Opting for a graceful exit

THE BALTIMORE SUN

After 2 1/2 years with Grace United Methodist Church in Aberdeen, the Rev. Dick Thompson is retiring today, bidding farewell at an afternoon reception at the church's Gilbert Hall honoring him and his wife, Jean Thompson.

Thompson, 63, who joined the church in June 2002, said he is retiring to spend more time with his family.

"My wife retired in July," Thompson said. "We have a son who lives in Georgia with four grandkids, and we just want to spend more time with them. ... I'm not leaving because of anything at Grace Church. I think I'm leaving under a very amicable situation with the church. That's what my feeling is."

An interim pastor will be appointed to Grace Church until a permanent pastor is chosen to begin July 1.

"The church has benefited by his leadership," said Mark Derby, superintendent of the Washington West district for the Baltimore-Washington Conference of the United Methodist Church and Thompson's supervisor from June 2002 to August 2004.

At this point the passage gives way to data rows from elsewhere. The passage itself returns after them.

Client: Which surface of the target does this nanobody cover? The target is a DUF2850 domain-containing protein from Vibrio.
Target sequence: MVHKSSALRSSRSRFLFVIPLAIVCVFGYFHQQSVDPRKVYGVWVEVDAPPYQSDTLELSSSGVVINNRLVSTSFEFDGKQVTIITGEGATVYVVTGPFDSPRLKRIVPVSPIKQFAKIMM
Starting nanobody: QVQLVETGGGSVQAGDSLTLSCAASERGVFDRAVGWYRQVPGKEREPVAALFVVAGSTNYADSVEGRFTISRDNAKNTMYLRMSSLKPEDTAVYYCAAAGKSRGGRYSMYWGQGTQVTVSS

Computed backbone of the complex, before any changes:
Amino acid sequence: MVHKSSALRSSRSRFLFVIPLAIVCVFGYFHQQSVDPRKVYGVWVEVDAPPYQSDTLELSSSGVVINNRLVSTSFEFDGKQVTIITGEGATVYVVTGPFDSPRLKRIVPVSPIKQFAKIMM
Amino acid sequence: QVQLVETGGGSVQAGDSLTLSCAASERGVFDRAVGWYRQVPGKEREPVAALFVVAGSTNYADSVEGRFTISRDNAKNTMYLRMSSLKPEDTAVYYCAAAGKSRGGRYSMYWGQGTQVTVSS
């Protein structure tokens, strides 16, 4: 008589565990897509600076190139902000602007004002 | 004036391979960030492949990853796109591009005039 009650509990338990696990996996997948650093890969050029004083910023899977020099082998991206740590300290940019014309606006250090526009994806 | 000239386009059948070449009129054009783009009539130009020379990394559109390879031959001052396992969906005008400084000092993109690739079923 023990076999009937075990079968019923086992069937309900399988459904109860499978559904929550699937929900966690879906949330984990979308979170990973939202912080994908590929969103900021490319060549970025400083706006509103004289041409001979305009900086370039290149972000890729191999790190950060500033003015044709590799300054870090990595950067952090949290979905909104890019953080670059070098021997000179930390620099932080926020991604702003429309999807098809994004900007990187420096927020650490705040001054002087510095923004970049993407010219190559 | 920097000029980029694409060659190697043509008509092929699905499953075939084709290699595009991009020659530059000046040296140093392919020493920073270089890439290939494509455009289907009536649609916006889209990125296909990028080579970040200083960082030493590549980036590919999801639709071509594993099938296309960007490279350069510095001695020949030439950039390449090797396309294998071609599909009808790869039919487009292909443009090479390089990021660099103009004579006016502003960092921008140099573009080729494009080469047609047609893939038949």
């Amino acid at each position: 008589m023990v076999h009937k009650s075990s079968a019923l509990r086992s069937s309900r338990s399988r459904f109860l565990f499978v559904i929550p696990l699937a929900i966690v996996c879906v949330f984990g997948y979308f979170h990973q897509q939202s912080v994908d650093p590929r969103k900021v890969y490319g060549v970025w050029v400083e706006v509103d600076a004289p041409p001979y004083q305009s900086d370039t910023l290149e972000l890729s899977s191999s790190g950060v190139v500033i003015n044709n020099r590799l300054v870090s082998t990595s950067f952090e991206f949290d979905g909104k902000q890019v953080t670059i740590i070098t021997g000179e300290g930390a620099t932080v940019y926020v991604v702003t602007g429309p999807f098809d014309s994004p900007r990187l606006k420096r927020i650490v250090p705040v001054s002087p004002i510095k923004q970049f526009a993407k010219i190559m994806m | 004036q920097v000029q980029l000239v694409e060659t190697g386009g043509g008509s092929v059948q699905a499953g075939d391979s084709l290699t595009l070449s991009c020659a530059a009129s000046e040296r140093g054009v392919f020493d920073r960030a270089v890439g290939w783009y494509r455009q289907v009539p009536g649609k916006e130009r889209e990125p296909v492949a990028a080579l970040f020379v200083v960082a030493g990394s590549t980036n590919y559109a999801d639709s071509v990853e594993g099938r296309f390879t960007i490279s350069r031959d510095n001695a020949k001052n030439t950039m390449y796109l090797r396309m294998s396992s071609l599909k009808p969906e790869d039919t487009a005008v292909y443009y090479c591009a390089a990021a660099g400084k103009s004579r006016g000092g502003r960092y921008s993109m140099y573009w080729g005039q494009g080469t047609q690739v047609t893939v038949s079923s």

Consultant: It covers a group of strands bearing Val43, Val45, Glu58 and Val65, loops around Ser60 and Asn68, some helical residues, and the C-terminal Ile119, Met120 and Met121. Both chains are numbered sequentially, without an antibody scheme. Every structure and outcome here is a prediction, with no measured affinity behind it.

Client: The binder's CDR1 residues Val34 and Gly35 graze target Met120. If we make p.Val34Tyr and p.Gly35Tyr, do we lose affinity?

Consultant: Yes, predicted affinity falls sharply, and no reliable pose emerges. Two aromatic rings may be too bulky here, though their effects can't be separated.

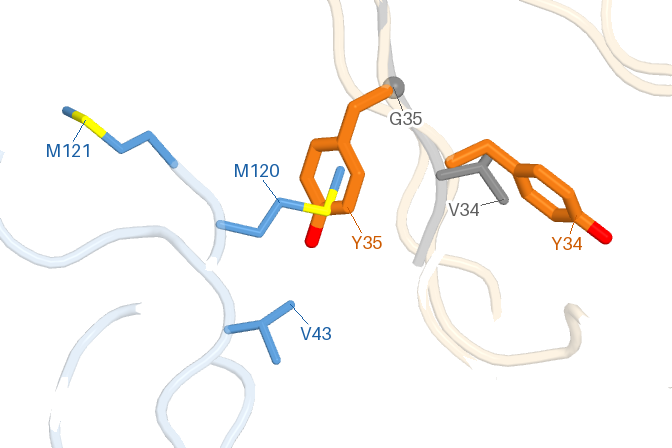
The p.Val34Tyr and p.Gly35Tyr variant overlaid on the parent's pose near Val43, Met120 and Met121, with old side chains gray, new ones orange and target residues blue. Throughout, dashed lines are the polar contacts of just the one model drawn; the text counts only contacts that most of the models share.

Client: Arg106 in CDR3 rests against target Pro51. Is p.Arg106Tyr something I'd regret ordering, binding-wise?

Though it is unusual for a pastor to retire in the middle of a June-to-June term, it does happen, Derby said. But he also acknowledged that Thompson's unique style may have raised a few hackles in the church, which has about 200 members and dates back to a log structure built in Aberdeen in 1769.

"If you try to introduce different forms of worship that are not familiar, sometimes that creates a little turbulence in the system," Derby said. "Dick's an innovator, so there's been a little turbulence in the congregation."

He described the changes as being of tone, more than of specifics. "This church had much more of a liturgical emphasis," he said, "and I think Dick brought a little more of a folksy. ... personal approach to ministry."

Derby also said that Thompson has been energetic about bringing new members to the church.

"Grace Church is a strong church, but it's also a church that's in transition," Derby said. "It's been a much larger church than it currently is, and the population of the church is aging."

Thompson noted that church attendance has increased under his leadership.

"The church was in a state of decline. I'm happy to say it has turned around," he said.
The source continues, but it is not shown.